PESTICIDE REGULATION

Unions Seek Tougher Pesticide Rules

Letter to EPA administrator claims political pressure on agency scientists

Bette Hileman

Unions representing 9,000 Environmental Protection Agency scientists and other employees have written a letter to EPA Administrator Stephen L. Johnson asking him to strictly regulate more than 20 organophosphate and carbamate pesticides or to cancel their use altogether. The letter, released on May 25 by Public Employees for Environmental Responsibility (PEER), says agency managers and industry officials are exerting political pressure on EPA scientists to allow the continued use of these pesticides.

“We are concerned that the agency has not … summarized or drawn conclusions about the developmental neurotoxicity data received from [pesticide manufacturers],” the unions write. They contend that many steps in the risk assessment process are being eliminated in a rush to meet an Aug. 3 deadline to regulate the two types of pesticides under the 1996 Food Quality Protection Act (FQPA).
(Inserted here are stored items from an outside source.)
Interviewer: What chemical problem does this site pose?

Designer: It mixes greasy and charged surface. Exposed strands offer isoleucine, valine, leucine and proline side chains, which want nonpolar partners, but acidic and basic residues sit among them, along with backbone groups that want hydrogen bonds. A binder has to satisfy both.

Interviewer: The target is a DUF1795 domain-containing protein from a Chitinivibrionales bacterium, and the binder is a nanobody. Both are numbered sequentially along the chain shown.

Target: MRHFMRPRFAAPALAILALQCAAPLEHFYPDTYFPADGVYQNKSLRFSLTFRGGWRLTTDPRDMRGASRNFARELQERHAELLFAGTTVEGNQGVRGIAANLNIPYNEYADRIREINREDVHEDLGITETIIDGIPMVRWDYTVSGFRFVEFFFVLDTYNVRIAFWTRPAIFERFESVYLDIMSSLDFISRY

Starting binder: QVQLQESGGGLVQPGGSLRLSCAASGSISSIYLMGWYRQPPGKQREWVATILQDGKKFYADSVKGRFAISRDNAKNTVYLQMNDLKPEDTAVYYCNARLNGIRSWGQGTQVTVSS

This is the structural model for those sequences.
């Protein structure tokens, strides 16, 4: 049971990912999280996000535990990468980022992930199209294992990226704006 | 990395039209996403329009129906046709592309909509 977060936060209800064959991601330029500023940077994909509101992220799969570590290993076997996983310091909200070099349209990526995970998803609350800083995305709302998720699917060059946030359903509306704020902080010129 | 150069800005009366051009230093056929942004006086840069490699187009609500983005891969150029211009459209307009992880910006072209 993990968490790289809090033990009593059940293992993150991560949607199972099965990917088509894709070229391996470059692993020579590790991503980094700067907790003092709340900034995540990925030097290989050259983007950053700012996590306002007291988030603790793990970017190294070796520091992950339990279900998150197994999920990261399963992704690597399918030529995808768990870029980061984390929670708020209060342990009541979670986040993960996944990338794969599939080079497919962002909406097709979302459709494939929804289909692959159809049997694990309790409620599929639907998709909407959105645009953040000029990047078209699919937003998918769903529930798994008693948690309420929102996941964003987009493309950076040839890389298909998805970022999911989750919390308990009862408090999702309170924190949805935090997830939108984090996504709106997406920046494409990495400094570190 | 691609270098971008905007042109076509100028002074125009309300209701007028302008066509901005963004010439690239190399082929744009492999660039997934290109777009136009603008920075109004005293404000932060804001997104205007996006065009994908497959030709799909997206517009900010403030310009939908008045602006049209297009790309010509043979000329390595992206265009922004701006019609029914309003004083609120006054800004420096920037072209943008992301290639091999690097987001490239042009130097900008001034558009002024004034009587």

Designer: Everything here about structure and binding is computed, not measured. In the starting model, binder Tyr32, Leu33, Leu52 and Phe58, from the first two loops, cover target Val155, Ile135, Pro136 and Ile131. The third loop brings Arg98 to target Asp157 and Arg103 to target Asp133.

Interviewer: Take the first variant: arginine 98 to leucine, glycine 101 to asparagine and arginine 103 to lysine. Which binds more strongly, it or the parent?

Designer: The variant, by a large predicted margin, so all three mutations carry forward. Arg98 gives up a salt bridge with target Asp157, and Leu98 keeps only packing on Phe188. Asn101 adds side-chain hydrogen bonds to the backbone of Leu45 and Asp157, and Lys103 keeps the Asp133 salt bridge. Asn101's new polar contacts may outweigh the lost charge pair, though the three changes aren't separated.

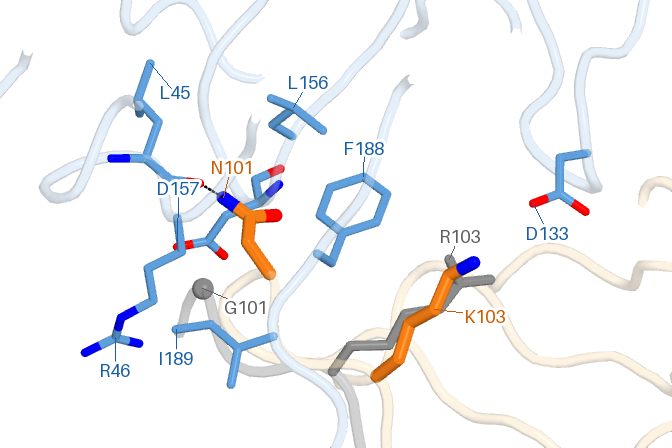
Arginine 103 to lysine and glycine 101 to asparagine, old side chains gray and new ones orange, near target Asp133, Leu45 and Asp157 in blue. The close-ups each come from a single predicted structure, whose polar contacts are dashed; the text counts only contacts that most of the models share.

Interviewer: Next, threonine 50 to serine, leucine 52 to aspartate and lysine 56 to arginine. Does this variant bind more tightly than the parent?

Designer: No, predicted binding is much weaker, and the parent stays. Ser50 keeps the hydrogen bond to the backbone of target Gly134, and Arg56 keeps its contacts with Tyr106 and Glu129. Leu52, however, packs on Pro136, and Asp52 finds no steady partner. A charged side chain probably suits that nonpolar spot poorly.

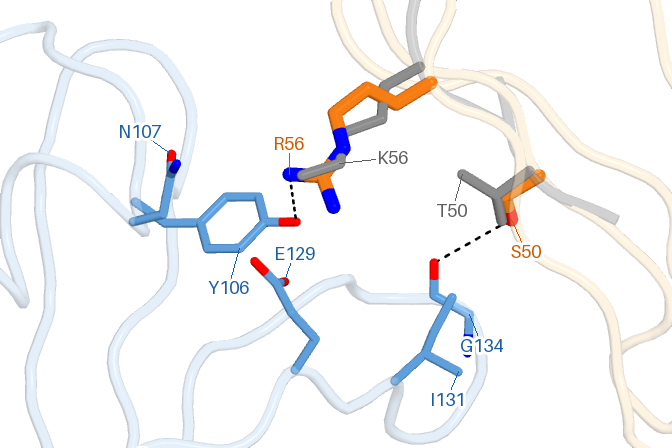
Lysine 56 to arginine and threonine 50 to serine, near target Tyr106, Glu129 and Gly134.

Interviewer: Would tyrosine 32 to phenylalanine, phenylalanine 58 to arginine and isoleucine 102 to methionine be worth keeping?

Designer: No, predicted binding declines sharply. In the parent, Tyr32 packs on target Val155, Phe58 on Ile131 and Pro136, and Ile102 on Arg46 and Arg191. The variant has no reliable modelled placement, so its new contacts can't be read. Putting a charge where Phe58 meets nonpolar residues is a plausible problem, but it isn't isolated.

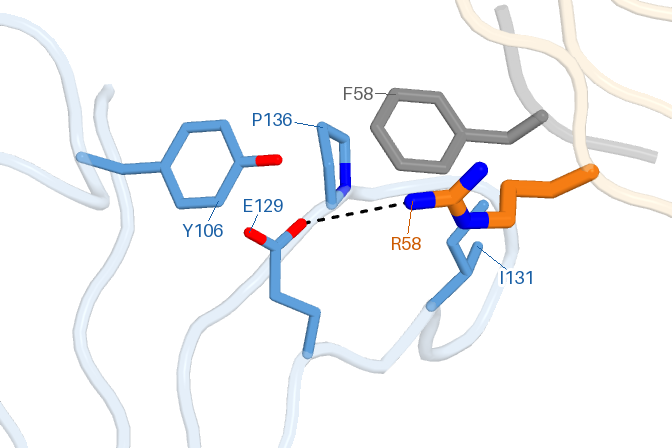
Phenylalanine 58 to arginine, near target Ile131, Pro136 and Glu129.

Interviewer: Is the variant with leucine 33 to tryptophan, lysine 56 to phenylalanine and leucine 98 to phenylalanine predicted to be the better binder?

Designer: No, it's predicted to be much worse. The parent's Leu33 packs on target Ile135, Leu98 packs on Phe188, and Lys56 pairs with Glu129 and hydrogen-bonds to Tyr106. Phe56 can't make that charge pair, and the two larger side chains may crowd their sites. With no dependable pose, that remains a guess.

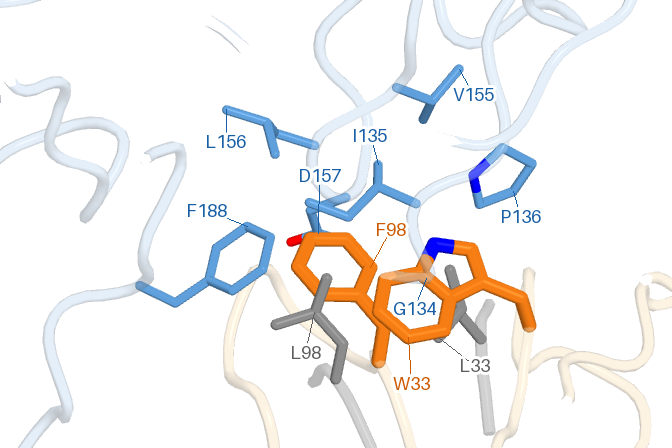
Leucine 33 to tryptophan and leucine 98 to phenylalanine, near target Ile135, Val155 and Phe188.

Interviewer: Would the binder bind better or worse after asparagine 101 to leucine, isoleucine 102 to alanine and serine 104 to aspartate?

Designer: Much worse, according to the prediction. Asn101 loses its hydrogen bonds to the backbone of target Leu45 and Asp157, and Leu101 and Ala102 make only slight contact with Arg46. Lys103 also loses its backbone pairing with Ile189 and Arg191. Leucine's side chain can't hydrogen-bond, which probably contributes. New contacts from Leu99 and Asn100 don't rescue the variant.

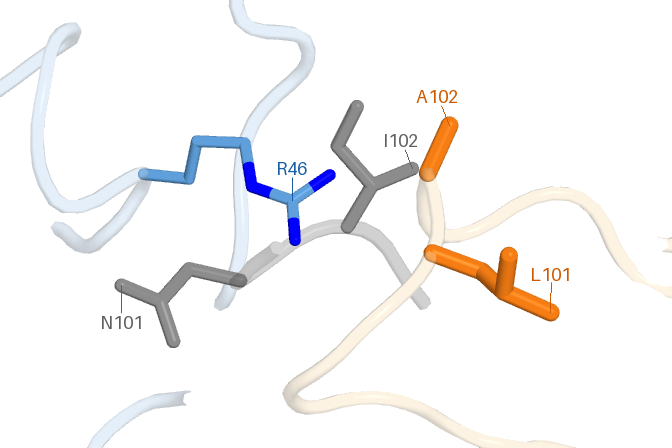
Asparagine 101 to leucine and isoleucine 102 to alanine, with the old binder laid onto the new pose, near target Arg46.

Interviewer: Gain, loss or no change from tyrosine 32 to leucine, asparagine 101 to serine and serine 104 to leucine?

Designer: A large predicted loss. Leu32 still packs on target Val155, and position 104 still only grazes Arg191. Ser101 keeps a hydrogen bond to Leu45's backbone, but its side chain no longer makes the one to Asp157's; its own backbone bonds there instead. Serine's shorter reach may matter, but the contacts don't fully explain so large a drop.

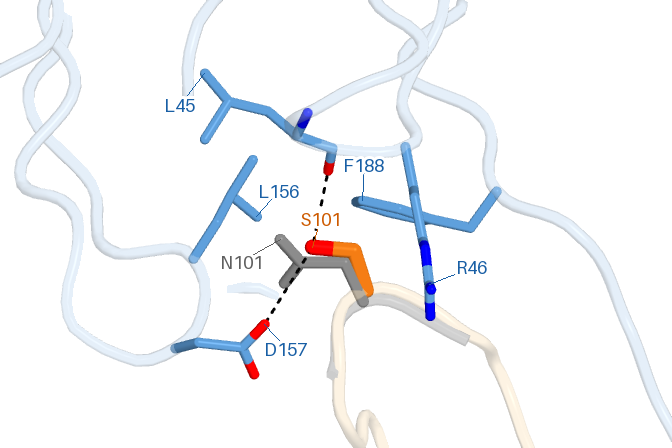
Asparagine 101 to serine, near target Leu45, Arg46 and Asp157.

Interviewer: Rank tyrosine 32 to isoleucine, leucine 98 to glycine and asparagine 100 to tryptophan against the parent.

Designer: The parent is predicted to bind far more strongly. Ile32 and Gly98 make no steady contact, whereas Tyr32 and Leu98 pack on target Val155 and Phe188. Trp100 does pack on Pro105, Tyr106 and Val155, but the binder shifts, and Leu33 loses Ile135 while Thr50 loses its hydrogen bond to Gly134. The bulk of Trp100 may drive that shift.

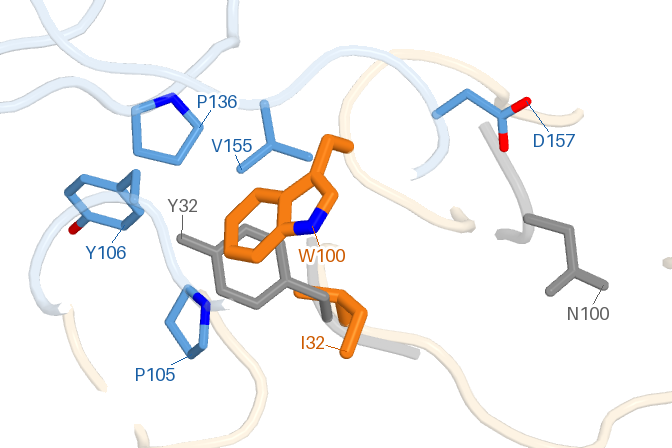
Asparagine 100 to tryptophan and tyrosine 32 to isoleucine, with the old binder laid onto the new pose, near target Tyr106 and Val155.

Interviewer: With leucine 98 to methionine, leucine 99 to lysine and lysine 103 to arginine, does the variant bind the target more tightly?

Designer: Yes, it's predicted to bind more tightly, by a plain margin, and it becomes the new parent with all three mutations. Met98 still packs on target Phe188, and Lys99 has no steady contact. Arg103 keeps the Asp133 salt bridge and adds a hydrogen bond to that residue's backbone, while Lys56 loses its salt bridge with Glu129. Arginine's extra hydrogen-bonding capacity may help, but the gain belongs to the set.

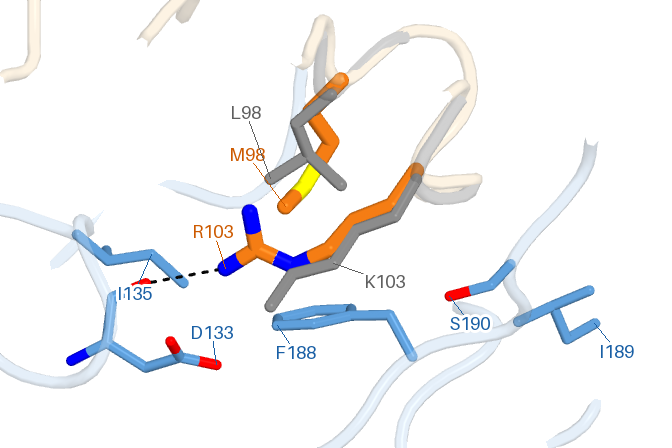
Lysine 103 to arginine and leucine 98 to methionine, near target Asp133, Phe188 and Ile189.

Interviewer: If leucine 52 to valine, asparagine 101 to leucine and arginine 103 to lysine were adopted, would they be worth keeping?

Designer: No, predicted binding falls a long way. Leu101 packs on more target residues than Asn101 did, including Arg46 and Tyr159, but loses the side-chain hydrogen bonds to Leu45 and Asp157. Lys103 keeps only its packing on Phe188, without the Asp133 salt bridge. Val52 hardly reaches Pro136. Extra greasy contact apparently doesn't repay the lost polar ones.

In particular, the letter says, agency officials are failing to consider exposures to infants and children who commonly enter fields treated with these pesticides while accompanying their farm worker parents. Nor are officials considering that the workers and their children are exposed to pesticide drift in their homes.

The agency asserts that it is carefully evaluating the pesticides. “EPA has been reviewing all pesticides in question and applying new, stricter standards as required under FQPA, with a specific focus on the effects on children’s health,” says EPA Press Secretary Jennifer Wood.

CropLife America, which represents the agricultural chemicals industry, agrees that EPA is conducting a careful review. “Given the transparency and oversight being accorded to EPA’s activities on pesticide reassessment, it is very difficult to place any credibility on PEER’s assertion of political pressure being applied” to the process, says Jay J. Vroom, president of CropLife America.

In contrast, Aaron Colangelo, a health program attorney with the Natural Resources Defense Council, says, “The political appointees at EPA, and their allies in the pesticide industry, need to back off and let scientists do their work without interference.”